- Occupation: Businessman

= Hunter L. Hunt =

American heir and businessman

Hunter L. Hunt is an American businessman and heir of the wealthy Hunt family. He serves as the chairman and co-chief executive officer of Hunt Consolidated Energy.

==Life and career==
Hunt's late paternal grandfather, H. L. Hunt, was the founder of Hunt Oil Company, and his father, Ray Lee Hunt, is the executive chairman of Hunt Consolidated. He graduated from Southern Methodist University in Dallas, Texas summa cum laude with a BA in Economics and Political Science with minors in Mathematics and business. After graduating, Hunt worked for the investment banking firm Morgan Stanley, serving in the corporate finance and commodities trading departments in New York City and London.

Hunt served as president of MeterSmart. In 1998, he started two electricity companies, Hunt Power and Sharyland Utilities. He serves as the chairman and CEO of Hunt Consolidated Energy, a holding company for the Hunt Oil Company.
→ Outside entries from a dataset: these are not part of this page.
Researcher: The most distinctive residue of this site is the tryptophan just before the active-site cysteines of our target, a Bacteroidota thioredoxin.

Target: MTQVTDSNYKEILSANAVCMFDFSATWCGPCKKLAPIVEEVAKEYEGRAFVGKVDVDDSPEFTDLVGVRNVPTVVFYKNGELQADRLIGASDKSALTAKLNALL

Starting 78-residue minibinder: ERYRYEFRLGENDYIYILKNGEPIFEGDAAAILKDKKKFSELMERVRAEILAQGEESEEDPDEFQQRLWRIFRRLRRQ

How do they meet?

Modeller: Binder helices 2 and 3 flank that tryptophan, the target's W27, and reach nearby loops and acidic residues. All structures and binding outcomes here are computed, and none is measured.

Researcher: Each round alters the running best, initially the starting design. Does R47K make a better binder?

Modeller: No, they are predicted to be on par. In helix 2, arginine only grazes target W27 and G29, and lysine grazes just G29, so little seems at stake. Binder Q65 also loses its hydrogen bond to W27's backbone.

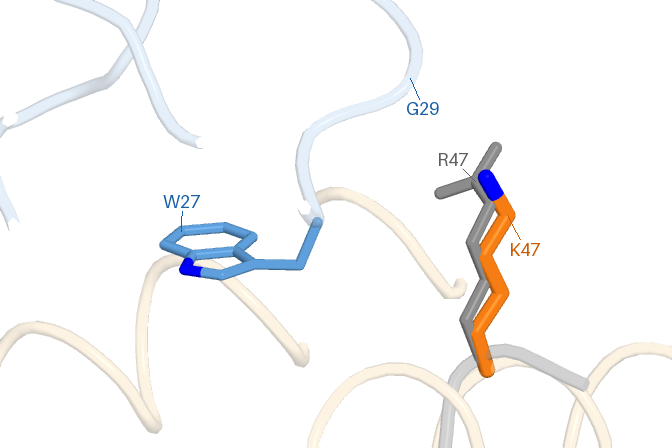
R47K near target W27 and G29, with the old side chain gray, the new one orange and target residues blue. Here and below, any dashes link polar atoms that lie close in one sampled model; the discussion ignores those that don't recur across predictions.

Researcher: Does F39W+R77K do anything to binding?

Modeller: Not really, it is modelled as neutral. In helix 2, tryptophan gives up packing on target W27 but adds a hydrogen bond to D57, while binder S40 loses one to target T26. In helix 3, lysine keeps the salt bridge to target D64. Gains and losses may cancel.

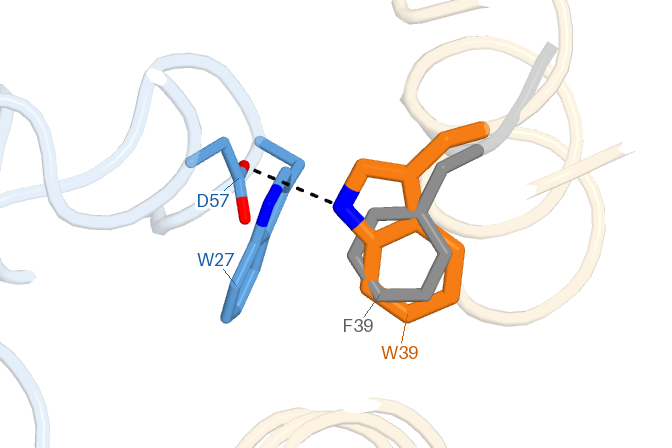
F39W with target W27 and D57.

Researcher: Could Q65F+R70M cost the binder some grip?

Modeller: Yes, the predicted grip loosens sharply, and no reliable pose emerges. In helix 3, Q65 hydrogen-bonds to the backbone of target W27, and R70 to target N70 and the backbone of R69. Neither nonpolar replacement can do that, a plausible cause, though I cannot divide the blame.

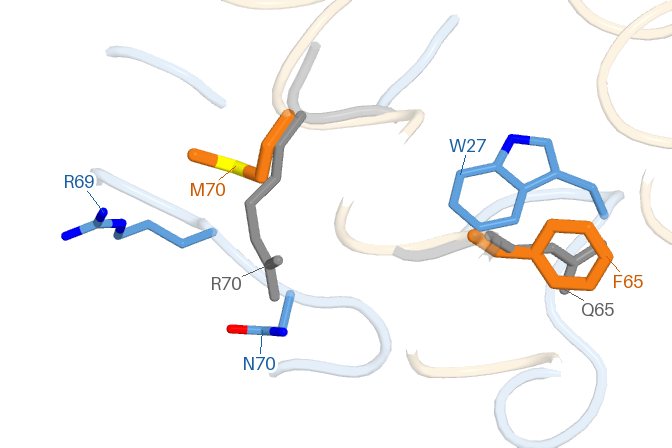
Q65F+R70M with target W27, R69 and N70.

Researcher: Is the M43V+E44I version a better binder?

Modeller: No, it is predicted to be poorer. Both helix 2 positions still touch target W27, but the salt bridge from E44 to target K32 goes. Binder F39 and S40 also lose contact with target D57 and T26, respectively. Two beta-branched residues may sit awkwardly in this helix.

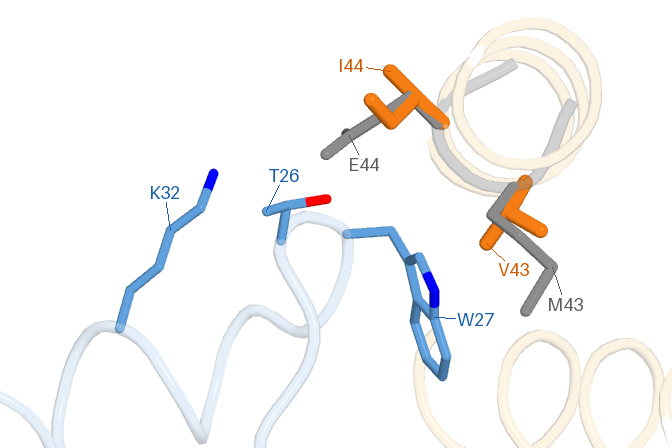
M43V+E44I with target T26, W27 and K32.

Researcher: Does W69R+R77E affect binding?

From September 1999 to January 2001, he worked on George W. Bush's presidential campaign, focusing on energy, taxes, and the budget.

Hunter and his wife, Stephanie, were reported, in January, 2014, to have purchased the 73-year-old, 43,000-square-foot Masonic Lodge in downtown Dallas to use as a hub for collaborative ventures for the city, including housing the "Urban Innovation Lab for Youth", which would serve as "an open-access space where kids can collaborate or experiment together in solving problems – a place where they can feel safe to fail, iterate and evolve their thinking."

He is married to Stephanie Erwin Hunt.